这位曾经庞大的红色帝国掌权人,病倒了,从去年初开始,斯大林的身体状况,就开始糟糕起来,他的病情跟心情有直接的关系,现在的苏联,早就不复当年志之勇,龟缩于天寒地冻的西西伯利亚和遍地沙漠和戈壁滩的中亚一带,兵不过数万,人口不过百万,无非是苟延残喘罢了。

斯大林的理解,则是更加形象,在身体还算好的时候,他对硕果仅存的几位苏共中央政治局委员如此说道:“现在的苏联,西有纳粹德国,东有中国人唐秋离,是在两大强权的夹缝之中生存,如同被唐秋离圈养起来的动物,随时都有可能被宰杀,所以,我们唯有忍耐,放弃所有尊严的忍耐!”

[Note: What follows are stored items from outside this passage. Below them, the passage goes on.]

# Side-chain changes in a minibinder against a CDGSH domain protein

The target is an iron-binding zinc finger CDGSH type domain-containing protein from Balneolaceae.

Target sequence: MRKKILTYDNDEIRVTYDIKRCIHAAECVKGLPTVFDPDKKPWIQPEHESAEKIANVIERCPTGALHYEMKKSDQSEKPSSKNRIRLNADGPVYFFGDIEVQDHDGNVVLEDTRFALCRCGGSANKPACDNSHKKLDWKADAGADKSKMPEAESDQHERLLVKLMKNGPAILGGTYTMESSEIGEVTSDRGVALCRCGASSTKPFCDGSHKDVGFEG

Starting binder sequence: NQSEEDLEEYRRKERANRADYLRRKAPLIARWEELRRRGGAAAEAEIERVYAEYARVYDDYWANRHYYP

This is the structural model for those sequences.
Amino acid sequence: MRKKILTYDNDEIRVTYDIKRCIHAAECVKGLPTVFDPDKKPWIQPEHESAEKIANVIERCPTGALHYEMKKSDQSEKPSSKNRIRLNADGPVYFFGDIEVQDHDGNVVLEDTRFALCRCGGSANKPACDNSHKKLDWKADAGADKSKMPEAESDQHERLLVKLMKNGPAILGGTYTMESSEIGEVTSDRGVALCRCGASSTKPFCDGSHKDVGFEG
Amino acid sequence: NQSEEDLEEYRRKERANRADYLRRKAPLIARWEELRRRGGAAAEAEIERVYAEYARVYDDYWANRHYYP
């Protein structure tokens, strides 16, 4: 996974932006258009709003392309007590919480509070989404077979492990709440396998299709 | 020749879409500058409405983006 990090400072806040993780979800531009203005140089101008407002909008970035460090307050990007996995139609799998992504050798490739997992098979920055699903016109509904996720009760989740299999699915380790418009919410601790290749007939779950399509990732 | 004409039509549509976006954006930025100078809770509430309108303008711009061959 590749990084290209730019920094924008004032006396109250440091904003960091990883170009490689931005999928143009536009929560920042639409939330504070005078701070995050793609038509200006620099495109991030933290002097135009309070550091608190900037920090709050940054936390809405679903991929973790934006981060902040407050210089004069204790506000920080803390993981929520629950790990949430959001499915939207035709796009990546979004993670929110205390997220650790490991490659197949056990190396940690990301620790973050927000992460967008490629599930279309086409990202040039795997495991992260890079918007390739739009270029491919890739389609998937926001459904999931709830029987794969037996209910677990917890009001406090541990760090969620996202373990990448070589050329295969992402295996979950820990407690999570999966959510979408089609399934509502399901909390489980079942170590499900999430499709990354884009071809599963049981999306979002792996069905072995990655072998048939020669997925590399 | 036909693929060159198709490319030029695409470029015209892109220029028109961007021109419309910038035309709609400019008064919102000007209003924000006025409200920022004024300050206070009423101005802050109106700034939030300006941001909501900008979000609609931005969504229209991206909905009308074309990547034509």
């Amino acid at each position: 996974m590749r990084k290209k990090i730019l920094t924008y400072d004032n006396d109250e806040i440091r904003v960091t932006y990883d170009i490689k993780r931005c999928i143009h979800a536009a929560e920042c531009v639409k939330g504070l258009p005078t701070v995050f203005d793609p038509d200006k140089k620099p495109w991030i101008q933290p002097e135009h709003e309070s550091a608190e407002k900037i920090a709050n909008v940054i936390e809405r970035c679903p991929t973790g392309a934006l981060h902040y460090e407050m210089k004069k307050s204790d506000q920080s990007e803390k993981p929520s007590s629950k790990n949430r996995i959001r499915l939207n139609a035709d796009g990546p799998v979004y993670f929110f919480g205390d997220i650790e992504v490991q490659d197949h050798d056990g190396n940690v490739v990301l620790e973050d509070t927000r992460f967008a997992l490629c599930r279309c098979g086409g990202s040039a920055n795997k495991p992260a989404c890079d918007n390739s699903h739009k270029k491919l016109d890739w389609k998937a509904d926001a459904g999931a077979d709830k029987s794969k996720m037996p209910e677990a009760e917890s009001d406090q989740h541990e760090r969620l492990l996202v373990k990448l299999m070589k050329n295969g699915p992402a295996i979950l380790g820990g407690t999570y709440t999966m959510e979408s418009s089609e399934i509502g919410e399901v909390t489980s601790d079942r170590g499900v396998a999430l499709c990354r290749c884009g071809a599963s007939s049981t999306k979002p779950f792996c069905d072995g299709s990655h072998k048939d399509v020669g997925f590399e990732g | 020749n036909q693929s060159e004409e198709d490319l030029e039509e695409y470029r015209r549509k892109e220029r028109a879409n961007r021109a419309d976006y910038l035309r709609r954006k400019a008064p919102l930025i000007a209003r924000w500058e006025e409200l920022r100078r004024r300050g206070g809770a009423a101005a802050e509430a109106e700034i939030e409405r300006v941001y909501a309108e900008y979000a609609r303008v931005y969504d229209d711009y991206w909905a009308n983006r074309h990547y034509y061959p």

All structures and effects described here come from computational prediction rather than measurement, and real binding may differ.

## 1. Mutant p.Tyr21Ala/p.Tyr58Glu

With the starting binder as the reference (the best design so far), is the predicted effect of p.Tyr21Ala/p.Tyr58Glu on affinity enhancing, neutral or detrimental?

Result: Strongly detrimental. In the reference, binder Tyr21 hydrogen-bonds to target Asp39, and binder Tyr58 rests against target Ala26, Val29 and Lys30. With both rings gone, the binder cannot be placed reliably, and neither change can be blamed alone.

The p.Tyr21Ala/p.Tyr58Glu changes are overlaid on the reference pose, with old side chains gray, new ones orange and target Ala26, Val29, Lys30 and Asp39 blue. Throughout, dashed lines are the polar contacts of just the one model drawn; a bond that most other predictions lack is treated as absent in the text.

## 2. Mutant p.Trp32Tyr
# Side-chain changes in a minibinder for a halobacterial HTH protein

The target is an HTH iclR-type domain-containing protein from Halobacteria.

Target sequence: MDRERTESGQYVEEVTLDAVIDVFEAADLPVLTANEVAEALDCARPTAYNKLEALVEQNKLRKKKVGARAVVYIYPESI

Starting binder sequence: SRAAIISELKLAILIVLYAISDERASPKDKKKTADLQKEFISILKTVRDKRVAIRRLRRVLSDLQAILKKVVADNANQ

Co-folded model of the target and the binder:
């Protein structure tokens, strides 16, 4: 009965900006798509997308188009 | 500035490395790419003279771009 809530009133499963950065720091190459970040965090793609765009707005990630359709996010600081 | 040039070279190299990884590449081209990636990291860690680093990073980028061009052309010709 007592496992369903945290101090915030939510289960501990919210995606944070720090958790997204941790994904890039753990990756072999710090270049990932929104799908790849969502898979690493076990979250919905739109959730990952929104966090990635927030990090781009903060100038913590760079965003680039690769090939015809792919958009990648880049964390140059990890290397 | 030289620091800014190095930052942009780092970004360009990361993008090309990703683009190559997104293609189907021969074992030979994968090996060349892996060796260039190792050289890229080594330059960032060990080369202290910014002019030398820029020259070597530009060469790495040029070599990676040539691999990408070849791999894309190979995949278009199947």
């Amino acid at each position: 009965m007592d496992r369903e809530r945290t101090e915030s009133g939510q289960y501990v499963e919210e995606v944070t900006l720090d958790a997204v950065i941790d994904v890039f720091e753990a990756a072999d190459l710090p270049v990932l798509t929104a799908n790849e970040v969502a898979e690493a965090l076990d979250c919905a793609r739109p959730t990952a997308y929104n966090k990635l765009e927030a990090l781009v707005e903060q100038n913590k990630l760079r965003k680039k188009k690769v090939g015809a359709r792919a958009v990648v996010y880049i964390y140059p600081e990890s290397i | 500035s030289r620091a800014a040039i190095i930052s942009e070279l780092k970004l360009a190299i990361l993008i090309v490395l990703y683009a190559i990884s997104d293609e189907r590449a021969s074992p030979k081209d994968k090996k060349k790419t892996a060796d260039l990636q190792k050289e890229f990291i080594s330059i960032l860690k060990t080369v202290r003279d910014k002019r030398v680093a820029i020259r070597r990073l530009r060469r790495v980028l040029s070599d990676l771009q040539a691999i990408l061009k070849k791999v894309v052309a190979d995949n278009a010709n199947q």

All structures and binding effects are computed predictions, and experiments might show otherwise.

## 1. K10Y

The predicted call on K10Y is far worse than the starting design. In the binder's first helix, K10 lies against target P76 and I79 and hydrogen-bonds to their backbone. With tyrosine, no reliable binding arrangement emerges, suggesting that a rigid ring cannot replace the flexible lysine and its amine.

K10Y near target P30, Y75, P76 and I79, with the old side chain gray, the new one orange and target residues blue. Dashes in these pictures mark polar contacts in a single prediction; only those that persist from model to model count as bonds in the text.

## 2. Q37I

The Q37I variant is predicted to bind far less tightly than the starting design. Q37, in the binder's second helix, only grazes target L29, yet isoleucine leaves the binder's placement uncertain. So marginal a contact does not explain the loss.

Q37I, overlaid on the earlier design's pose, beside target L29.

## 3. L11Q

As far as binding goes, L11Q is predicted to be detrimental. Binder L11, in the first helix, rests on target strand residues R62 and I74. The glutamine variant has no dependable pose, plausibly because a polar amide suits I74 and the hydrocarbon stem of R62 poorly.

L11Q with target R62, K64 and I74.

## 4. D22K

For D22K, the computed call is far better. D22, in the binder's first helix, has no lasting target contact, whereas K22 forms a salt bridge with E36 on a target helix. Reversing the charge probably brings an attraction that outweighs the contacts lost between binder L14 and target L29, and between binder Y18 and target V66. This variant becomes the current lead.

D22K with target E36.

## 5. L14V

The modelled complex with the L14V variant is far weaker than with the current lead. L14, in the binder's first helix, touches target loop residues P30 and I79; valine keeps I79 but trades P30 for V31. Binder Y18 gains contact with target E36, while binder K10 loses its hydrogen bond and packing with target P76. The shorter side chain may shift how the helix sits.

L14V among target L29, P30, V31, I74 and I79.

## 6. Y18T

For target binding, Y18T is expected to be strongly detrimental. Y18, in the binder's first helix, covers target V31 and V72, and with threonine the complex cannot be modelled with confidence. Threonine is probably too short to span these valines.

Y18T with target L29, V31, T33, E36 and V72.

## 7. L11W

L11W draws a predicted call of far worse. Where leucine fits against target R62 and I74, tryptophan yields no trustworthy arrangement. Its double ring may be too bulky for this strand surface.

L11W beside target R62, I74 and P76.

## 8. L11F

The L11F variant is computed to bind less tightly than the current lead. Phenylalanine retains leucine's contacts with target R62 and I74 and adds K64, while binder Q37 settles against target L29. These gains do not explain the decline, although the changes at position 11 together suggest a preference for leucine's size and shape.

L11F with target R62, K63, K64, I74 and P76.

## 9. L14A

忍耐和屈辱,还有不甘,如同无法治愈的病菌般,侵蚀了斯大林的肌体,昔日红色帝国的辉煌与强大,又令他时时处在怀念和回忆之中,现实的残酷和记忆之中的辉煌,无时不刻在折磨他的精神和意志。

这位苏联的一代伟人,终于病倒了,躺在病床上,就连日本无条件向中国人投降,这样影响世界的大事儿,也只能躺在病床上收听,收音机里,日本天皇裕仁宣读诏书那跟死了爹娘老子的动静,已经停止,他剧烈的咳嗽起来,好半天,才缓过劲儿来。

睁开浑浊的眼睛,斯大林直勾勾的看着屋顶,用近乎梦呓般的语气,喃喃道:“让他成功了,那个该死的中国人唐秋离,帮助希特勒毁掉了苏联,现在又灭亡了日本,我不甘心啊”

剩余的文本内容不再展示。